Hier erhält die Rolle des Product Owner besondere Bedeutung, da dieser die Produktanforderungen – gerade auch vor dem Hintergrund der vorhandenen Budgets – definiert und ihm die Verantwortung für Inhalt und Einsatz des zu entwickelnden Systems zufällt. Um beurteilen zu können, ob die Leistungserbringung den planerischen Grundvorgaben entsprechend zielführend ist, muss der Product Owner von den Vertragsparteien nach strengsten qualifikatorischen Gesichtspunkten, die keinesfalls gegenüber den jeweiligen Teammitgliedern abfallen sollte, ausgewählt und mit den zugehörigen Kompetenzen versehen werden.
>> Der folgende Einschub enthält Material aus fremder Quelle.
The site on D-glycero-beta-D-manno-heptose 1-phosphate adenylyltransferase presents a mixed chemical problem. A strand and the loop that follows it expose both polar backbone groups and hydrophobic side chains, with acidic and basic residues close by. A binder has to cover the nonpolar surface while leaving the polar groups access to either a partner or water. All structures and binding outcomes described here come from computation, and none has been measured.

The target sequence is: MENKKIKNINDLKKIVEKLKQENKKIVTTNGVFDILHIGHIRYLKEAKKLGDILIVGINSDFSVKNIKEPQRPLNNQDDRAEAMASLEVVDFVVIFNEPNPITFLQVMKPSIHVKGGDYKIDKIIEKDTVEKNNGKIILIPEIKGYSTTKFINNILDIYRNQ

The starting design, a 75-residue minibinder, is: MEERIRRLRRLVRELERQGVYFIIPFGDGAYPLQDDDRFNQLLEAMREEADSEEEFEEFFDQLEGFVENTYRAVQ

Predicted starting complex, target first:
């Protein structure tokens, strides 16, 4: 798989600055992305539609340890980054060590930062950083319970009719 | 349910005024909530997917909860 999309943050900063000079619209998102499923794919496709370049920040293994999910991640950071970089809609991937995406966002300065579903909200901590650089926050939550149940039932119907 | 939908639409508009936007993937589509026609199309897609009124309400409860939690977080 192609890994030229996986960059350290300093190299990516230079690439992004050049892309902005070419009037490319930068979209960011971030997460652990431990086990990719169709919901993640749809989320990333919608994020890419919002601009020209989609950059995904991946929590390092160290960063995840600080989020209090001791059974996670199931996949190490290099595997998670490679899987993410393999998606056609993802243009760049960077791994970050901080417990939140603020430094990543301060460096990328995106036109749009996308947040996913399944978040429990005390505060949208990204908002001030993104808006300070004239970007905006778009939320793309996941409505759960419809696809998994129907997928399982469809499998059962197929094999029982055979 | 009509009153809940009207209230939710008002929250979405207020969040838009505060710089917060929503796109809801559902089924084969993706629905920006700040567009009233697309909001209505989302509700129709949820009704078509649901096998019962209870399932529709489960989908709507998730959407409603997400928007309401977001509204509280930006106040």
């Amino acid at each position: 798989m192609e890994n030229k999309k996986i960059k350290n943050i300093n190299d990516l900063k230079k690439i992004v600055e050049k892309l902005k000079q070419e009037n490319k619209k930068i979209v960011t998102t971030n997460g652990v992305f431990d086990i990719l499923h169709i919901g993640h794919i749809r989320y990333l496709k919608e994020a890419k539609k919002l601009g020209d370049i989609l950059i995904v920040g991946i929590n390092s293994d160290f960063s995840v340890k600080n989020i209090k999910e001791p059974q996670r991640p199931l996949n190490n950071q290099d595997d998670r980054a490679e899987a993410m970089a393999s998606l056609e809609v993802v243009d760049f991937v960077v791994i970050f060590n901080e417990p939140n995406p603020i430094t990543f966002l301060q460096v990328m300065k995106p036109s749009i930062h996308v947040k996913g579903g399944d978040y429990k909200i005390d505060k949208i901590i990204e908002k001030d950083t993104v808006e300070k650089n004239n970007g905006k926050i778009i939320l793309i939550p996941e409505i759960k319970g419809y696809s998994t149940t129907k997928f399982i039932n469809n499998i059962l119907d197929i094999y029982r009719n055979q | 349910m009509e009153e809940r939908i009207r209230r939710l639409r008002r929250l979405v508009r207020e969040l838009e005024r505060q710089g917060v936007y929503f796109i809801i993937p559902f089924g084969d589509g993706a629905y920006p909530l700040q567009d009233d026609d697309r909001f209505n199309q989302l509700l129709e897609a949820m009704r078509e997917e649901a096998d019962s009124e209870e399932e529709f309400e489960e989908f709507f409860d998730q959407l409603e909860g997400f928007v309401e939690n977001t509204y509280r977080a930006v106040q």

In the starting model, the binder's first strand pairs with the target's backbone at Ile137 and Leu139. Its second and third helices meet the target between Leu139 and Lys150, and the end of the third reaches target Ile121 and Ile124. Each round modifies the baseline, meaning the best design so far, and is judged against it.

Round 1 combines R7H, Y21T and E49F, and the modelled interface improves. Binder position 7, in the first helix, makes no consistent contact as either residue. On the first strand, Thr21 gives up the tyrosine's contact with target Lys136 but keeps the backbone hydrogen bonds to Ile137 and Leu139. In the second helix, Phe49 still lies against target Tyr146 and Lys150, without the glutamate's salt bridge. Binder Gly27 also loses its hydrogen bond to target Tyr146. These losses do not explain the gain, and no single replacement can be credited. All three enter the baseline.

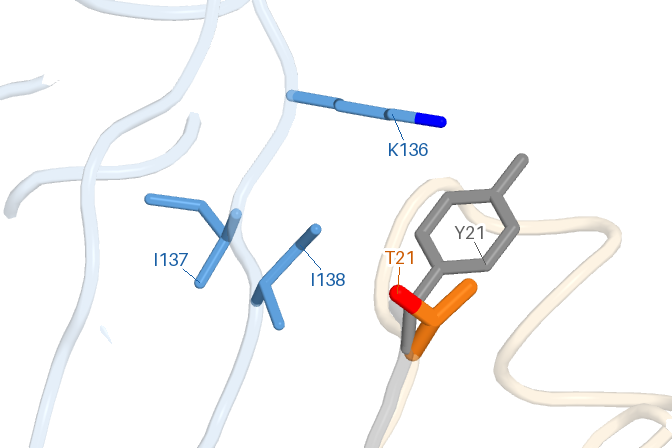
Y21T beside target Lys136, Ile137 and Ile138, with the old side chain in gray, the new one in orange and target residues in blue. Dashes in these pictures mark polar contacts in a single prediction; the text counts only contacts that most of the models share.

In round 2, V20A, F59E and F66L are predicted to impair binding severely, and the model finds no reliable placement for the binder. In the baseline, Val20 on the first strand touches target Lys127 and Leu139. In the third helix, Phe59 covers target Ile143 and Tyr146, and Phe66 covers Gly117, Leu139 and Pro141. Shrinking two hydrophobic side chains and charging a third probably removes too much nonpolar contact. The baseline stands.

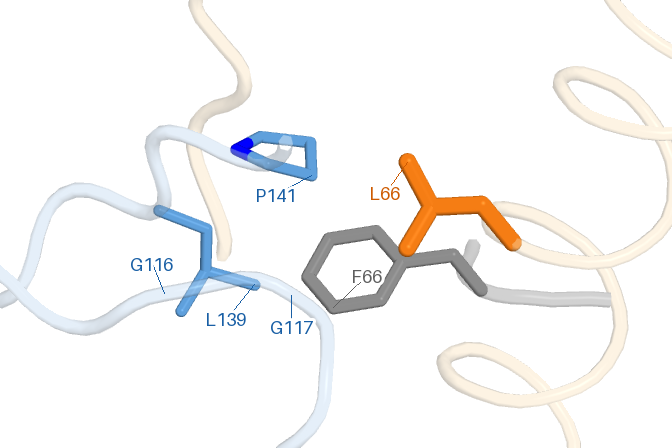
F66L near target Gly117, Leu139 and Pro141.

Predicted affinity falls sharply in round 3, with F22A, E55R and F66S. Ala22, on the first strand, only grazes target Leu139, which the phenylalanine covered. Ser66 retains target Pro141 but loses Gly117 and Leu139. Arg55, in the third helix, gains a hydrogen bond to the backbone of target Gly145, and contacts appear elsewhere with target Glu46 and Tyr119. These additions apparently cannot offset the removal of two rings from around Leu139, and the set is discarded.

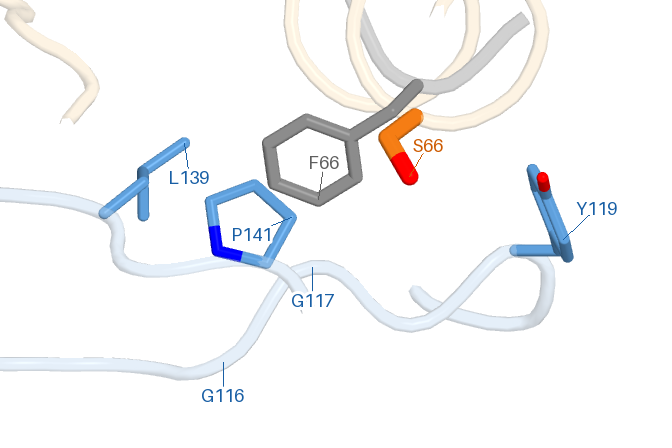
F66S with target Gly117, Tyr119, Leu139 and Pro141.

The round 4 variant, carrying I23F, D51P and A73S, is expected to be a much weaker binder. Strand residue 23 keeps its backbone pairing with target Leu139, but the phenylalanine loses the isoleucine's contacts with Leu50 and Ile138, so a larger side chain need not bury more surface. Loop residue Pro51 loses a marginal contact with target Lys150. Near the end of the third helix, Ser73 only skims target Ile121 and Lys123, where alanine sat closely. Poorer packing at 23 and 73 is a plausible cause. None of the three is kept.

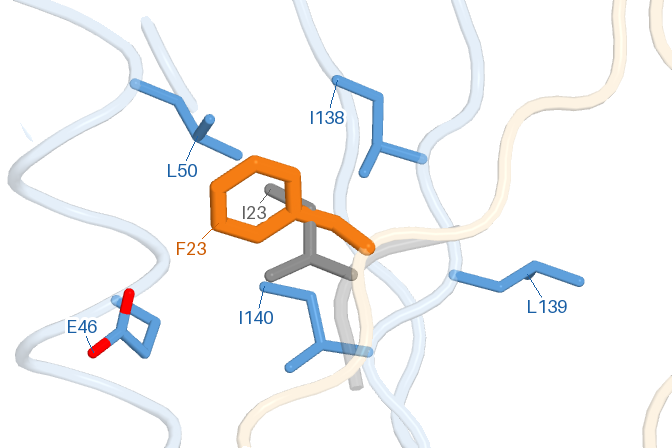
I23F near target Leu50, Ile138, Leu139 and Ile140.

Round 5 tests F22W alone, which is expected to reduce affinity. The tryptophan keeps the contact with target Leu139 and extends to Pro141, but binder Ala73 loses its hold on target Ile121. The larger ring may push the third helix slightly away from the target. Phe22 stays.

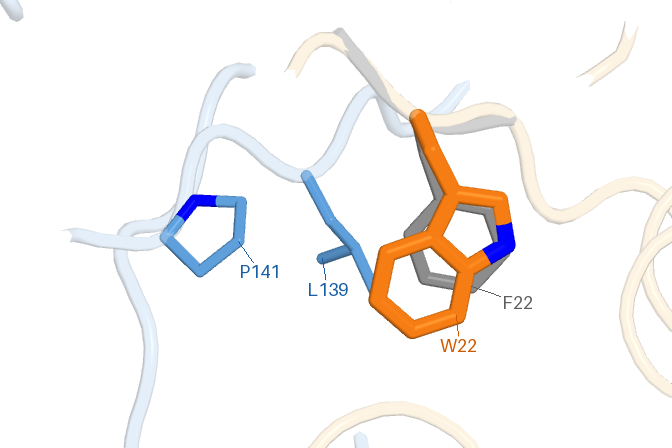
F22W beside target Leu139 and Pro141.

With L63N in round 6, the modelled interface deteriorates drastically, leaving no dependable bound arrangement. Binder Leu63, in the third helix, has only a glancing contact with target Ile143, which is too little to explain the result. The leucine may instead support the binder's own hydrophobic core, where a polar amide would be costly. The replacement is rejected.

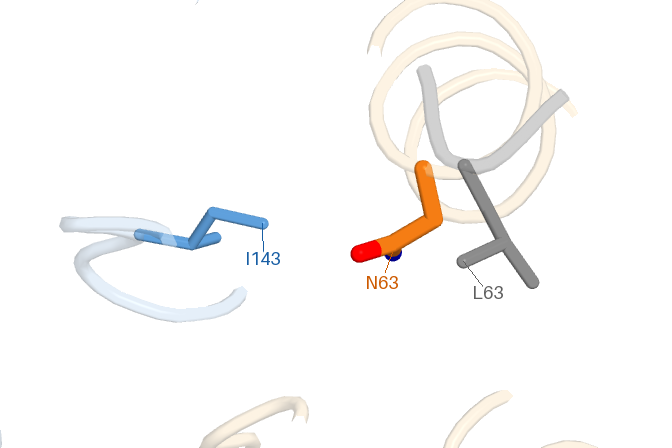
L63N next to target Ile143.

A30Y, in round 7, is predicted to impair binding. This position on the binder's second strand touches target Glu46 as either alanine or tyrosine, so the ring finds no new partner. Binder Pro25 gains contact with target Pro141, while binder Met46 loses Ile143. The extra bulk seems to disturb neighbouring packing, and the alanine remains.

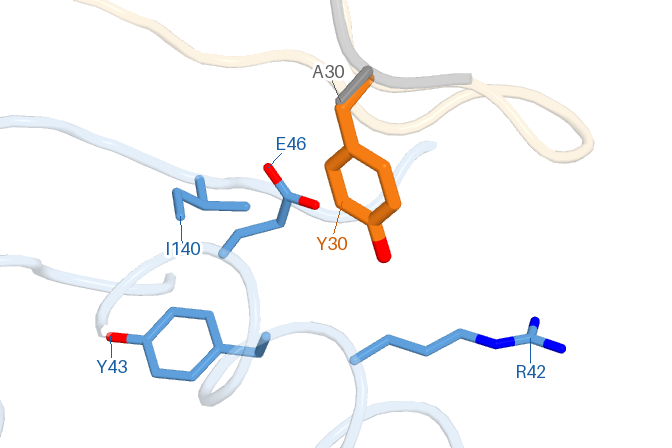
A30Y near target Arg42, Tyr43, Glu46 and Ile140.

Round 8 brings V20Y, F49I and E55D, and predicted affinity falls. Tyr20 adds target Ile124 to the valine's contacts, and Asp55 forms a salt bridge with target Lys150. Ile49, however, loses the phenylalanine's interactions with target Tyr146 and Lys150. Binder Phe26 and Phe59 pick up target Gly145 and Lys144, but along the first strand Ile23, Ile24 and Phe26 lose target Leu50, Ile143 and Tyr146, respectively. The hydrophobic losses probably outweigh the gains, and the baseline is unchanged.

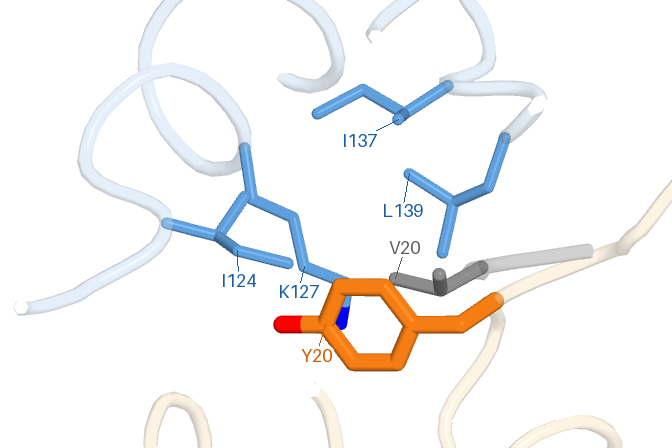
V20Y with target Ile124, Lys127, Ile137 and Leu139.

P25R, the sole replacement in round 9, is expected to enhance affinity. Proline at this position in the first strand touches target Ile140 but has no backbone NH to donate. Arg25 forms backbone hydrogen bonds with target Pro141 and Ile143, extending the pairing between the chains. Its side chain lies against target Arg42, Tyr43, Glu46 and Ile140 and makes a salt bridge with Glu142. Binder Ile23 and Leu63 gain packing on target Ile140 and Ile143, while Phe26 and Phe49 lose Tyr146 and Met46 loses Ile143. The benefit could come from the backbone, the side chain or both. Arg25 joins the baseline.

Hiermit einher gehen naturgemäß Weisungsbefugnisse, um genau solche Änderungen in der Priorisierung, Zieldefinition und Budgetierung anstoßen und umsetzen zu können (vgl. Hengstler, a.a.O.). Dieser Verantwortungsbereich fällt grundsätzlich dem Auftraggeber zu.

 

Die Entscheidung für eine ausschließlich oder zumindest überwiegend dienstvertragliche Ausgestaltung hat denknotwenig das Entfallen der klassischen Gewährleistungsrechte zur Folge; hier kann aus Sicht des Auftraggebers Kompensation durch kurzfristige Kündigungsrechte geschaffen werden.

 

Weder bei Auftragserteilung noch im Entwicklungsprozess existieren verbindlichen Vorgabe, da sich diese erst während des Projektes formieren. Insofern besteht denknotwendig bis zuletzt eine Unschärfe etwa über die jeweils aktuellen Verantwortlichkeiten oder die jeweils zu erbringende Leistung und deren Abnahmekriterien, derer sich die Vertragsparteien gewärtig sein müssen. Auch unter dem Aspekt der Produkthaftung gilt es für jedes Projekt im Einzelfall die Sinnhaftigkeit der agilen Vorgehensweise zu prüfen. Wird all dies mit der gebotenen Sorgfalt geprüft und gestaltet, kann die agile Softwareentwicklung eine der klassischen Methodik an Geschwindigkeit, Kosten, Effizienz und Mehrwert deutlich überlegene Option darstellen.